Does Spam Still Work?
I got a 419 email today in my work inbox. This is pretty rare, since I guess Global IT does a great job catching spam, especially compared to my webmail accounts.
Normally, in my webmail, I’d just delete an move on, but since this is so rare in my work inbox, I read the mail, titled “GOOD DAY TO YOU!!”
Wow, screaming and overemphasizing all in one title, this should be good.
Have read, if you like. The first paragraph is priceless:
I got your contact address after my extensive search via your country white pages for a God-fearing and trust-worthy person to bestow this transaction which is the only hope of survival . When i got your address, I prayed and meditated fervently over it and i committed it into the hands of God that you should be the rightful person to help me.
Dude, what is my @oracle.com email address doing in the white pages? I haven’t picked up a phone book since the ’90s, so maybe I should. I like the religious hedge here: God-fearing, check, prayed and meditated, check, just in case it’s not God, but gods.
Anyway, it goes on to say there’s $18 million that he can’t get access to because he needs “to present a foreign person or company to stand as the beneficiary.” After he gets his $18 million, I get 30%. He wants me to contact him via his “private secured email” which is a mail.vu address.
Turns out .vu is the domain for Vanuatu, a small South Pacific island. I found a .vu registrant and ran a whois on the mail.vu domain for giggles. The registrant is listed as residing in Belize. Wow, international intrigue, but somehow I doubt the good people of Vanuatu and Belize are behind this Russia oil man’s plot.
Anyway, this 419 variant appeals directly to greed, i.e. help me out and score $5.4 million, which I assume is tax-free. Heh, imagine your surprise in January 2009 when you got a 1099-MISC for $5.4 million. I really dislike the strong-arm 419 emails that threaten violence or take advantage of kindness, and I cringe when I hear the stories of people who have been bilked by 419 scams. Makes you want to volunteer for scambaiting.
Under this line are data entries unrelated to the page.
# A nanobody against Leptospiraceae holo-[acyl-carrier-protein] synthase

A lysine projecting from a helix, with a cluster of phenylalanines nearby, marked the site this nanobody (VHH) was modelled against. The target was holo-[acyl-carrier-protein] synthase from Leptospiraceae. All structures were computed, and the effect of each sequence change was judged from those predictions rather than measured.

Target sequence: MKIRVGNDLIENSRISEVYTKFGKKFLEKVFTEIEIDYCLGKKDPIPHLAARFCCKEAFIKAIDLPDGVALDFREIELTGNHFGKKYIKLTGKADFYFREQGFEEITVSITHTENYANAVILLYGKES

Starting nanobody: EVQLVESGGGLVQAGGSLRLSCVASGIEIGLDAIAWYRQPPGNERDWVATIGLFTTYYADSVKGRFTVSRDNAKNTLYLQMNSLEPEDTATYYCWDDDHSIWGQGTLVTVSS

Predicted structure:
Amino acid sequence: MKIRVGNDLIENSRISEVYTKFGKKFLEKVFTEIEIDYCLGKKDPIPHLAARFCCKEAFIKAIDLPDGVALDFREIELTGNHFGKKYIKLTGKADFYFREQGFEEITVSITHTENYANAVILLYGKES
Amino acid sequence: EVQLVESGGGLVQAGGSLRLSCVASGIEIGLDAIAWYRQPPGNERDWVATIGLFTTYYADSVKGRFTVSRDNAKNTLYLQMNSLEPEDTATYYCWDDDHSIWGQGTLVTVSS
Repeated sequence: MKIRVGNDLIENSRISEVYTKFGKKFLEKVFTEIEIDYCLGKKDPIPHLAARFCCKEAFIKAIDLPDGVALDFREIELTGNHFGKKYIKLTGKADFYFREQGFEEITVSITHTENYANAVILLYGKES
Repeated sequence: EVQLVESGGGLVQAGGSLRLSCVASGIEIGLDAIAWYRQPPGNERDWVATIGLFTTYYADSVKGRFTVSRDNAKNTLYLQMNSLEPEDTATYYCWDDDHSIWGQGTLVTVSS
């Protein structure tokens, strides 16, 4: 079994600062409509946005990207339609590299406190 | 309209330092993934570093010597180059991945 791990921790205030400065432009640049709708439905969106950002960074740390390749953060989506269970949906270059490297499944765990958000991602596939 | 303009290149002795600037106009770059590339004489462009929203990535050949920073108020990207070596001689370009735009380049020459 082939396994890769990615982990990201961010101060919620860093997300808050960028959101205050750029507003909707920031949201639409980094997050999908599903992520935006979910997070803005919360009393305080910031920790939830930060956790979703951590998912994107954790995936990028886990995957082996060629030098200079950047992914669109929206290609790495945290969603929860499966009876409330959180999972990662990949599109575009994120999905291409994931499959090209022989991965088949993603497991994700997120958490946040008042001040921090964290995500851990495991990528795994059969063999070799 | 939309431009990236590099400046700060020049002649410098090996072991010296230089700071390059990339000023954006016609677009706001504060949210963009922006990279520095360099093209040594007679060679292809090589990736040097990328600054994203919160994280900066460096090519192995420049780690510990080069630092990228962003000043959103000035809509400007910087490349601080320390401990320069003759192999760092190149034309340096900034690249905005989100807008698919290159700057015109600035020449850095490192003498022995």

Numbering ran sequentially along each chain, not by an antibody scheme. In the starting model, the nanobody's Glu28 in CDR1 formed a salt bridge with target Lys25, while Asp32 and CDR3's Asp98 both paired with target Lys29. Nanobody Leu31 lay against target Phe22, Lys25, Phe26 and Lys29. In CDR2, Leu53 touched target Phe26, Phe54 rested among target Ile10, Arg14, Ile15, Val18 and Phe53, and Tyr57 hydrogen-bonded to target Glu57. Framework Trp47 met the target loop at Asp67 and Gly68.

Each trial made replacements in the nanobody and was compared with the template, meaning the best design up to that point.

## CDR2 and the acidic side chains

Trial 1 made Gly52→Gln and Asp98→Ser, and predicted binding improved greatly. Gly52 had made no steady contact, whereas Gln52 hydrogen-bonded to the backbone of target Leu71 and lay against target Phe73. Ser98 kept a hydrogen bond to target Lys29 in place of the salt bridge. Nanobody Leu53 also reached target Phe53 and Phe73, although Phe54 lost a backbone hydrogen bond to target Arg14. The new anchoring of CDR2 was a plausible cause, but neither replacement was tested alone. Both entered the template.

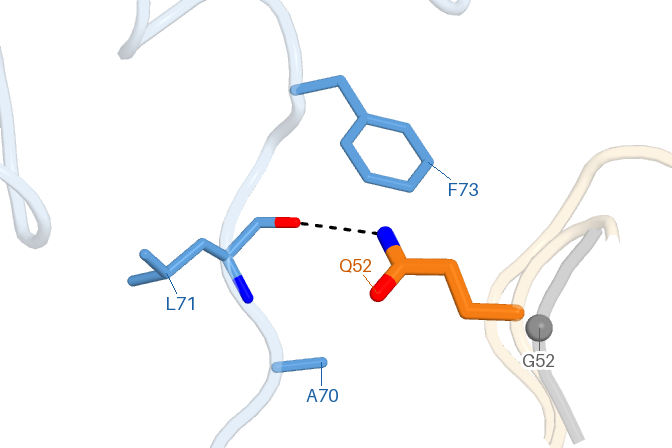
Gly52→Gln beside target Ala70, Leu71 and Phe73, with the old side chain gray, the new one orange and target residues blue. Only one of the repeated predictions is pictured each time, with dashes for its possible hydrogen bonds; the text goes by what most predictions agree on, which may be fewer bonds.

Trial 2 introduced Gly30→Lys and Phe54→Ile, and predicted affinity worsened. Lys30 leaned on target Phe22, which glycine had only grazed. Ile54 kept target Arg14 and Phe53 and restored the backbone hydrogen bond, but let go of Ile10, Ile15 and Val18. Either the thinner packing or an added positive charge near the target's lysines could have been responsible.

My assumption is that most people are savvy to spam by now and just ignore it. If you’re reading this, you’re probably nodding; so, in your experience with non-technical friends and family who use email, does spam work anymore? I feel like phishing is a bigger threat now than spam, and I wonder why spam even exists anymore. Someone must be clicking through or responding to Steven Theede’s pleas because spam ain’t free. As a business, there must be some return on the investment.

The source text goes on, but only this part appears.